**Stored data:**
....................

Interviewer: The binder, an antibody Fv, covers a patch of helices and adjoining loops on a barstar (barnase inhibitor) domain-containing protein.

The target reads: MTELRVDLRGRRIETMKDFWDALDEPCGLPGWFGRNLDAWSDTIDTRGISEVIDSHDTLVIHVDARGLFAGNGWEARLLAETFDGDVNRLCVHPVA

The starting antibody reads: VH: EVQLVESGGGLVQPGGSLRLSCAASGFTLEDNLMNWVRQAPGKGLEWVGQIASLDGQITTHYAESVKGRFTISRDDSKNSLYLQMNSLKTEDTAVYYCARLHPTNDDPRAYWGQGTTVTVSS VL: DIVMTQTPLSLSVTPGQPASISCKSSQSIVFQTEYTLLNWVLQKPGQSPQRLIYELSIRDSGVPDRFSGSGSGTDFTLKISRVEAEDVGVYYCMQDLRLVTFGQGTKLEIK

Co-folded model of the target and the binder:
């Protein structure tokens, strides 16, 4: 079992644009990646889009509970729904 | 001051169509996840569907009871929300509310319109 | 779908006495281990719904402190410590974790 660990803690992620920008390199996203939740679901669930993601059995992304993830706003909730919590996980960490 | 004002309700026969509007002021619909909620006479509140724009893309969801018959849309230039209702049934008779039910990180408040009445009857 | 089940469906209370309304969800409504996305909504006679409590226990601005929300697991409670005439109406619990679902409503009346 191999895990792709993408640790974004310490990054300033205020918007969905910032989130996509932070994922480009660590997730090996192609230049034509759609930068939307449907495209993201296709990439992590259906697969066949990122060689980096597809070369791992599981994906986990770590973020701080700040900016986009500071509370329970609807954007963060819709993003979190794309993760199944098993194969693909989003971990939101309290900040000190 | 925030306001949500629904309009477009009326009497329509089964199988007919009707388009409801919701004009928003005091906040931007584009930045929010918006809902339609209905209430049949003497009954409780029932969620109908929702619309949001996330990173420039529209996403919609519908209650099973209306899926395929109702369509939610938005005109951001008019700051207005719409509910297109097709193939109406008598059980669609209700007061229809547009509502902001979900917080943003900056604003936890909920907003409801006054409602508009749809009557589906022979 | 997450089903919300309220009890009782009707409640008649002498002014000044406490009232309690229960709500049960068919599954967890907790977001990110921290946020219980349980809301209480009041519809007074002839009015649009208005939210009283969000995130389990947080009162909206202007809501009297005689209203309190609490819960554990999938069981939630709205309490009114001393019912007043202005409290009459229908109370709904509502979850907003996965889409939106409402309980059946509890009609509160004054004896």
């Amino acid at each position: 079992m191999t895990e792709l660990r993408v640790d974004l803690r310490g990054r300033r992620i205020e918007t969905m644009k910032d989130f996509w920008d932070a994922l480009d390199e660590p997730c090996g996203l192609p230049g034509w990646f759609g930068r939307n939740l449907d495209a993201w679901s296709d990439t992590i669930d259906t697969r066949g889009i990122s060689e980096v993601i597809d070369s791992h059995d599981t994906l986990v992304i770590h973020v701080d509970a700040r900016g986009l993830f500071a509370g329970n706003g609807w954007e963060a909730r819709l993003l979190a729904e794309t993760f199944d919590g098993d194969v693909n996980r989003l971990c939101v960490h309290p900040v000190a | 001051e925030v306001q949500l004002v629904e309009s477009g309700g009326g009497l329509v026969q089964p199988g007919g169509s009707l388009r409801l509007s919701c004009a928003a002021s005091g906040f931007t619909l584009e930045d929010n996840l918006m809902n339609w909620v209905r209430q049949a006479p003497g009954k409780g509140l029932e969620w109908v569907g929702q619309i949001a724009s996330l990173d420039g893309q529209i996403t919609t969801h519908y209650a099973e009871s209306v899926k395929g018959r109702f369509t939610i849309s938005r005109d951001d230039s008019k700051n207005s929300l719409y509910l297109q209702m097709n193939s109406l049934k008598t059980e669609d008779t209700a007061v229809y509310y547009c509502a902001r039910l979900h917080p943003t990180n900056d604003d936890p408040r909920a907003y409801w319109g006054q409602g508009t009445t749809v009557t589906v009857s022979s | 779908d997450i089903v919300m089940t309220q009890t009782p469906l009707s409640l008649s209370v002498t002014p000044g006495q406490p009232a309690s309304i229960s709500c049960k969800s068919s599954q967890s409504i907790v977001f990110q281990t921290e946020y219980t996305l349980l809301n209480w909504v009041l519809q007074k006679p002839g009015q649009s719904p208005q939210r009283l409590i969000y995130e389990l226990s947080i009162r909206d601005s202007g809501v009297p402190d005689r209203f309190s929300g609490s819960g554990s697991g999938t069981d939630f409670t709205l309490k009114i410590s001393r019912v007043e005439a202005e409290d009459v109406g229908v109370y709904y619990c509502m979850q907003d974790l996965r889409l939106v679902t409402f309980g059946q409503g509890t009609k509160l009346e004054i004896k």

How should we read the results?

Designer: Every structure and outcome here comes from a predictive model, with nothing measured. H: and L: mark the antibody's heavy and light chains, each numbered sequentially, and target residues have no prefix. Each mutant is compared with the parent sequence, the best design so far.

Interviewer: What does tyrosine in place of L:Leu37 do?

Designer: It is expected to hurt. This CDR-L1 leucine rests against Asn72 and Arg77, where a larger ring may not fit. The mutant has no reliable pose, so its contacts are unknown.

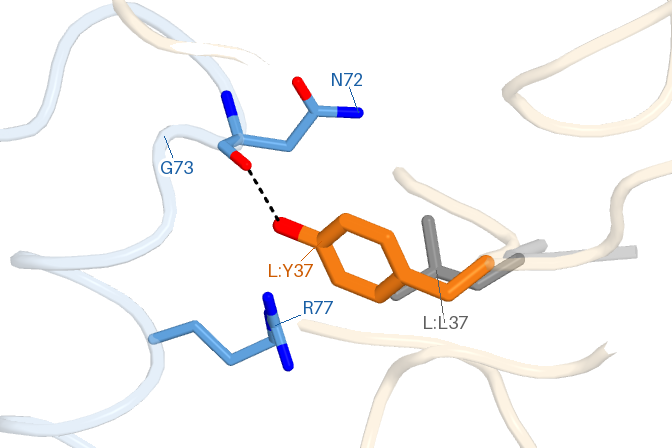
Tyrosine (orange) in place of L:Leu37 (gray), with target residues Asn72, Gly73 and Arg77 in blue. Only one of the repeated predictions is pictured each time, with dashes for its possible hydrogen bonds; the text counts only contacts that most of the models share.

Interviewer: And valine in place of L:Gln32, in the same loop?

....................

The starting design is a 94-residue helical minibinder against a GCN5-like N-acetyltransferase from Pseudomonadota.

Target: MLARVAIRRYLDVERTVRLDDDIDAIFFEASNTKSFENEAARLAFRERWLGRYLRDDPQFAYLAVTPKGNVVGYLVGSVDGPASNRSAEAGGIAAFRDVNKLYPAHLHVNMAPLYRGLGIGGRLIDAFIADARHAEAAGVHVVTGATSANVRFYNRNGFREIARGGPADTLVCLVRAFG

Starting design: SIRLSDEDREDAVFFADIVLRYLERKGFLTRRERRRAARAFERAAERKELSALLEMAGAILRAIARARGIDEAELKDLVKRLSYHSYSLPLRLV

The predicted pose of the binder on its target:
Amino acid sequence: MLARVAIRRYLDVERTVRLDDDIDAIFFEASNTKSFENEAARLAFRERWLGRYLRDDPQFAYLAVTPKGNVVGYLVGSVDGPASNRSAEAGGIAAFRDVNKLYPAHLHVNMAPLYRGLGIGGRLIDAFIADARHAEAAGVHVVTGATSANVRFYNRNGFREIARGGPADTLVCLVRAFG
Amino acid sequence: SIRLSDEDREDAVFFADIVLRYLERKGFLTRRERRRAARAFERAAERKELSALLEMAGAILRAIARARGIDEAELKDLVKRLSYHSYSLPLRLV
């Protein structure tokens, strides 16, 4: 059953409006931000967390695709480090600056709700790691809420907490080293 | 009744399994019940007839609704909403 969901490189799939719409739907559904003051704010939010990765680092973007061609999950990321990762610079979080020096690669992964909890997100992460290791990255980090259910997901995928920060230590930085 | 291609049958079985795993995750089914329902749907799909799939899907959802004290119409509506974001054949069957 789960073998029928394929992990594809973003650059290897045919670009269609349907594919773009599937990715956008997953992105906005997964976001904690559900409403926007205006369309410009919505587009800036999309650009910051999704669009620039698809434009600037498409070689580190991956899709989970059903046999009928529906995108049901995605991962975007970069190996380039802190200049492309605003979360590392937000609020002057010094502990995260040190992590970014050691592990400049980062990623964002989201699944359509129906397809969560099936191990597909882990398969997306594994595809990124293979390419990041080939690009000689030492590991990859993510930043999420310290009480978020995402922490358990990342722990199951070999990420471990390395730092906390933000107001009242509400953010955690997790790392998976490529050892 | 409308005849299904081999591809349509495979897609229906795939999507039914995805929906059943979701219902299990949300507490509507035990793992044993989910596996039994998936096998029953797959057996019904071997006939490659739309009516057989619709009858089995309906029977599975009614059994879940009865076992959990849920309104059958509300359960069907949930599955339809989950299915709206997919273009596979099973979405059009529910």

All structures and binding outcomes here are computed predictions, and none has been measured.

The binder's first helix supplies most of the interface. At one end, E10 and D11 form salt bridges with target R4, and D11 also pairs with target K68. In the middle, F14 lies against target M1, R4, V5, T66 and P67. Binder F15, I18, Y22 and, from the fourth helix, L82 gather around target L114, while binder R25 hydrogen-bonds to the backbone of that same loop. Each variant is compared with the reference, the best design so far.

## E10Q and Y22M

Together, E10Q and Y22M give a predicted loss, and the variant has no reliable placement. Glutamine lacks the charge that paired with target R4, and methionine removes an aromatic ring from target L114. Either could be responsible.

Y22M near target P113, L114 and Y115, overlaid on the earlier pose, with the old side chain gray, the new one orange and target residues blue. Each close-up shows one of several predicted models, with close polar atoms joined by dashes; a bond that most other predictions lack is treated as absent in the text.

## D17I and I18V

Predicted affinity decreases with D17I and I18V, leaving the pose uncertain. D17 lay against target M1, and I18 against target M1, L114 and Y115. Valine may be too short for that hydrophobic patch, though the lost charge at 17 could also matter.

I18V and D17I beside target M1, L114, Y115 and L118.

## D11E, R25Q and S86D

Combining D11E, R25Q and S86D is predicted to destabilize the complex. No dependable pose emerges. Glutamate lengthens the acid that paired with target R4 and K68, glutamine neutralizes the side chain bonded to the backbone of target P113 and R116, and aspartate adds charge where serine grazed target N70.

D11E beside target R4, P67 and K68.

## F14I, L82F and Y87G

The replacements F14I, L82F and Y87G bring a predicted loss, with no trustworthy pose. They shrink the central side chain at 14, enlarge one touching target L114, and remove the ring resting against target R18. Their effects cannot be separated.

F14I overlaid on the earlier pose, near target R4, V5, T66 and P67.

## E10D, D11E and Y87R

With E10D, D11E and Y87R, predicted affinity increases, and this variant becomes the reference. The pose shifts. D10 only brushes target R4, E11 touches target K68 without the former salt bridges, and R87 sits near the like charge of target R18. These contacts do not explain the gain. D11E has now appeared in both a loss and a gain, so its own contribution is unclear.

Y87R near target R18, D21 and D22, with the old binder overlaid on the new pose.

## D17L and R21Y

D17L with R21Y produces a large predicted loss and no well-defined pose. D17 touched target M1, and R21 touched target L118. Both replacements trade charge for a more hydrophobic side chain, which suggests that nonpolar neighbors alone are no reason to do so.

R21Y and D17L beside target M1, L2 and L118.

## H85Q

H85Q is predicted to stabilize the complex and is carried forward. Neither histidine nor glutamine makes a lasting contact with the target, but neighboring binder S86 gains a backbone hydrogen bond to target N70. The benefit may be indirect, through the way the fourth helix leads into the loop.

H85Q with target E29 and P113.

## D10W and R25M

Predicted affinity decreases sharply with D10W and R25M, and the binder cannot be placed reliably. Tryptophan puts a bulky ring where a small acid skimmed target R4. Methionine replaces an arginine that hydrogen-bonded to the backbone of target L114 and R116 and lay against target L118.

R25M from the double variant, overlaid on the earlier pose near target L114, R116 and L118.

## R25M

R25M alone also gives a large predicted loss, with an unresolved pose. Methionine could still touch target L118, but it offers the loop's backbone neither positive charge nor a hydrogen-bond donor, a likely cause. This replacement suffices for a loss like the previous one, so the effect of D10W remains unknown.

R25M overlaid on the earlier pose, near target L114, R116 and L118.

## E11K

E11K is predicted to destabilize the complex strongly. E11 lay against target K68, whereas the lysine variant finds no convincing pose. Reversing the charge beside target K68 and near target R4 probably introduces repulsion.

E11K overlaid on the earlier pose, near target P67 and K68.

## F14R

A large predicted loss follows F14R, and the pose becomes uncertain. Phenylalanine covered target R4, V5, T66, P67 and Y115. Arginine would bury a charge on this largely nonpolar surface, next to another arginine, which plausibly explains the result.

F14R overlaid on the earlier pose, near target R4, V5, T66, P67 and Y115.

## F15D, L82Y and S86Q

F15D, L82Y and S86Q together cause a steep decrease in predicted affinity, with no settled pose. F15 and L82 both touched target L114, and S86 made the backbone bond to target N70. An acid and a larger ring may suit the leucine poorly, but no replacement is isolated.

....................

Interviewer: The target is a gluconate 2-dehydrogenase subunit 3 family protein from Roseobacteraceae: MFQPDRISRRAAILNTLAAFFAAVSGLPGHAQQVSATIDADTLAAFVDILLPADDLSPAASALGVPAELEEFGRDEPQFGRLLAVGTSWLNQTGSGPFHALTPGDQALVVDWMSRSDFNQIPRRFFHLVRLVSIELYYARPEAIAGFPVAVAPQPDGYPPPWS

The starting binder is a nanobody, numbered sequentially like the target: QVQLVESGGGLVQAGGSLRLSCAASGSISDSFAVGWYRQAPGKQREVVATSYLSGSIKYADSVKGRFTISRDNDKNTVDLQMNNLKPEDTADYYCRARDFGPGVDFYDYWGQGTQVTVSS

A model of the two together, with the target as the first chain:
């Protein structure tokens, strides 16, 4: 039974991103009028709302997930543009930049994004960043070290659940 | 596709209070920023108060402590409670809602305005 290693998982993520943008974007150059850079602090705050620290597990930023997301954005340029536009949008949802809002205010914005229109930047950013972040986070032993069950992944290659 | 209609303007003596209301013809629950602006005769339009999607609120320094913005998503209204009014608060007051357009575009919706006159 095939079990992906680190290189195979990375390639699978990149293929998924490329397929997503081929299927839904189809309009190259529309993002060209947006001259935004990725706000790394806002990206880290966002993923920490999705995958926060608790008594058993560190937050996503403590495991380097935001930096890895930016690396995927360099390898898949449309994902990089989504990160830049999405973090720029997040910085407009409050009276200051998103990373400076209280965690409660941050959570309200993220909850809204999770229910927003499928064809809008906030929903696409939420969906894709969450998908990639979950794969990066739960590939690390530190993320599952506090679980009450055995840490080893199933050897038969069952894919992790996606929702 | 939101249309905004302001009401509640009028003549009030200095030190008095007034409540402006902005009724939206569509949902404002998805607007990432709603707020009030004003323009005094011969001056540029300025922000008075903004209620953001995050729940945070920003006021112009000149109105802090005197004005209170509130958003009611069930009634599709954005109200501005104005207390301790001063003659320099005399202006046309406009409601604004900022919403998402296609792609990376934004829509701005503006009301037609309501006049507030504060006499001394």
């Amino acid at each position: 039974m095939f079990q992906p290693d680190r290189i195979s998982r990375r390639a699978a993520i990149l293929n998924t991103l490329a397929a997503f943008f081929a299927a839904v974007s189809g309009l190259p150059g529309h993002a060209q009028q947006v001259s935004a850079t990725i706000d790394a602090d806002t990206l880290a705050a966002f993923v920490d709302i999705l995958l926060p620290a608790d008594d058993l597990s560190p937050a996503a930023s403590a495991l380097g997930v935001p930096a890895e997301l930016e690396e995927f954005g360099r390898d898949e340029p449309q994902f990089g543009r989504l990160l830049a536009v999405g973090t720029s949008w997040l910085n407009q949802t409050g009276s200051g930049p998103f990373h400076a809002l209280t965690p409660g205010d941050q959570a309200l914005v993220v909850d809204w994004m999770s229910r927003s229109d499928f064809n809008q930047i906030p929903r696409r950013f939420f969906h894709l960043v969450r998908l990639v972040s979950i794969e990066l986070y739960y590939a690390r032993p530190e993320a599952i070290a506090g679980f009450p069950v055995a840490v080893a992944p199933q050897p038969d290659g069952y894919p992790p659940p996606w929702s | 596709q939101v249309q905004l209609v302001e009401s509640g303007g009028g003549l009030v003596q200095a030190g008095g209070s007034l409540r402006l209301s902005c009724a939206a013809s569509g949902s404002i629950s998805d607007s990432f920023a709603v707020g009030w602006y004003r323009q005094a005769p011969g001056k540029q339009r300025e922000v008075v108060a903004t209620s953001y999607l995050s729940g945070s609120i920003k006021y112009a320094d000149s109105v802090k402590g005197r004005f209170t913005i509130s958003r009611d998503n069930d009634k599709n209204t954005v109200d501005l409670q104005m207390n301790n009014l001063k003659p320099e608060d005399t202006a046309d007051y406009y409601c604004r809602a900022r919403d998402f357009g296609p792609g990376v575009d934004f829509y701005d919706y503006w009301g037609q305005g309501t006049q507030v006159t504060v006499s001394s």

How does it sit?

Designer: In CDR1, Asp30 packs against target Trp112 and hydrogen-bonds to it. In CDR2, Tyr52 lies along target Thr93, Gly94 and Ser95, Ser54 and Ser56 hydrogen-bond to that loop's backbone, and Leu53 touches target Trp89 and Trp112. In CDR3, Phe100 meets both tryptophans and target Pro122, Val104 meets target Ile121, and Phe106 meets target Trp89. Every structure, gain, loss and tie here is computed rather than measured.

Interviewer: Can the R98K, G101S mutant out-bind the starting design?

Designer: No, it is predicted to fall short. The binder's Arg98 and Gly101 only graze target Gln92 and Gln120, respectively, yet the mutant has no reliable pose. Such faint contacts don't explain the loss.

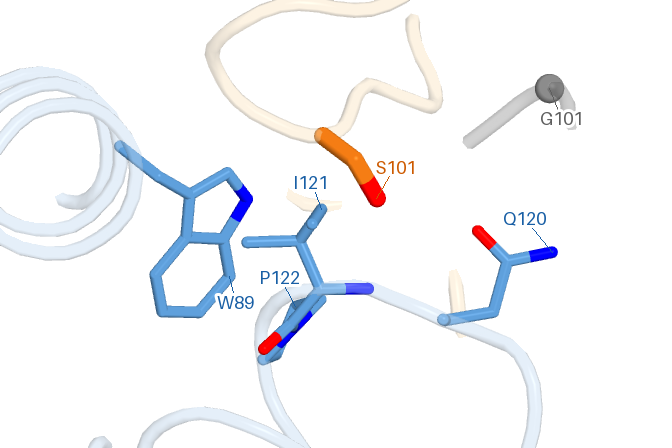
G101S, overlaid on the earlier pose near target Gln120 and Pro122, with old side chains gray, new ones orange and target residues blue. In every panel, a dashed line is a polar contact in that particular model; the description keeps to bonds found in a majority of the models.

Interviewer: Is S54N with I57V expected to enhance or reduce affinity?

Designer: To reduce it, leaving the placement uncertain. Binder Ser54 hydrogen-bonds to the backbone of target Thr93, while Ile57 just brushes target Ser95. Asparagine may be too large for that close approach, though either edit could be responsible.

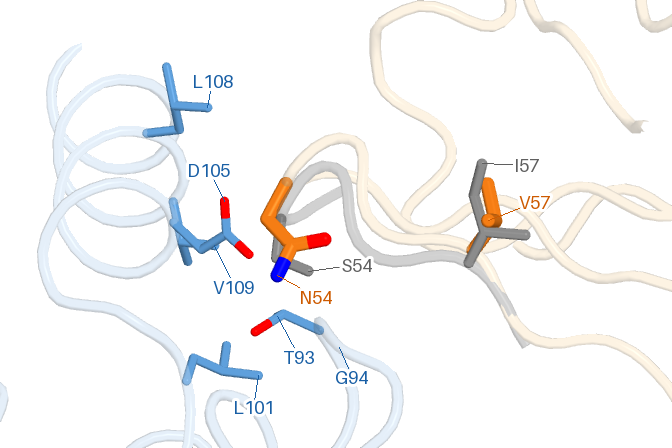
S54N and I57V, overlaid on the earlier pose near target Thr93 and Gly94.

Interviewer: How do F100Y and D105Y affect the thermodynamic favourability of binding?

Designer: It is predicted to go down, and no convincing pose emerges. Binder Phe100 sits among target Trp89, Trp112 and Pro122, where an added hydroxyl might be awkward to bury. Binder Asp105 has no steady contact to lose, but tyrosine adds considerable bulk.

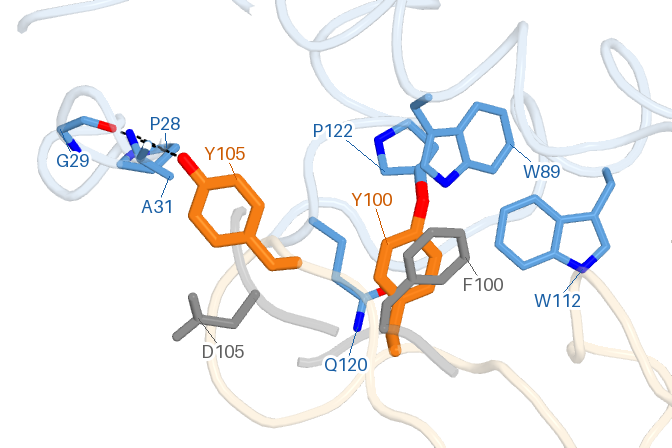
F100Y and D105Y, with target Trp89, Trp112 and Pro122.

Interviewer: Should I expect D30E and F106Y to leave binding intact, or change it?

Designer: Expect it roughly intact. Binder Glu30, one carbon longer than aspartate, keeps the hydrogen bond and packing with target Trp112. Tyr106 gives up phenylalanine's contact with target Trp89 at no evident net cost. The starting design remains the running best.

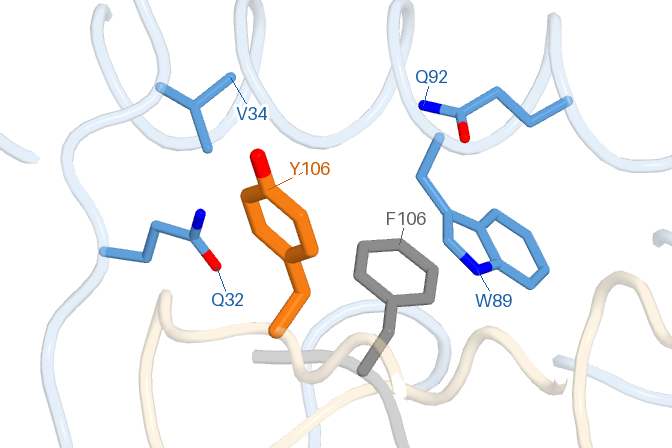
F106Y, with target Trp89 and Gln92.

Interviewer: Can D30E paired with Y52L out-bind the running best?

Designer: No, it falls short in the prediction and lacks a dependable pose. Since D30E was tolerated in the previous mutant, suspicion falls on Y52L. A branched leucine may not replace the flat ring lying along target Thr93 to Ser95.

....................

Produce only the lines from the line containing "Y87R near target" through the line containing "## D17L and R21Y", inclusive of both, exactly as they stand in the entries above.

**PROBLEM SOLUTION:**
Y87R near target R18, D21 and D22, with the old binder overlaid on the new pose.

## D17L and R21Y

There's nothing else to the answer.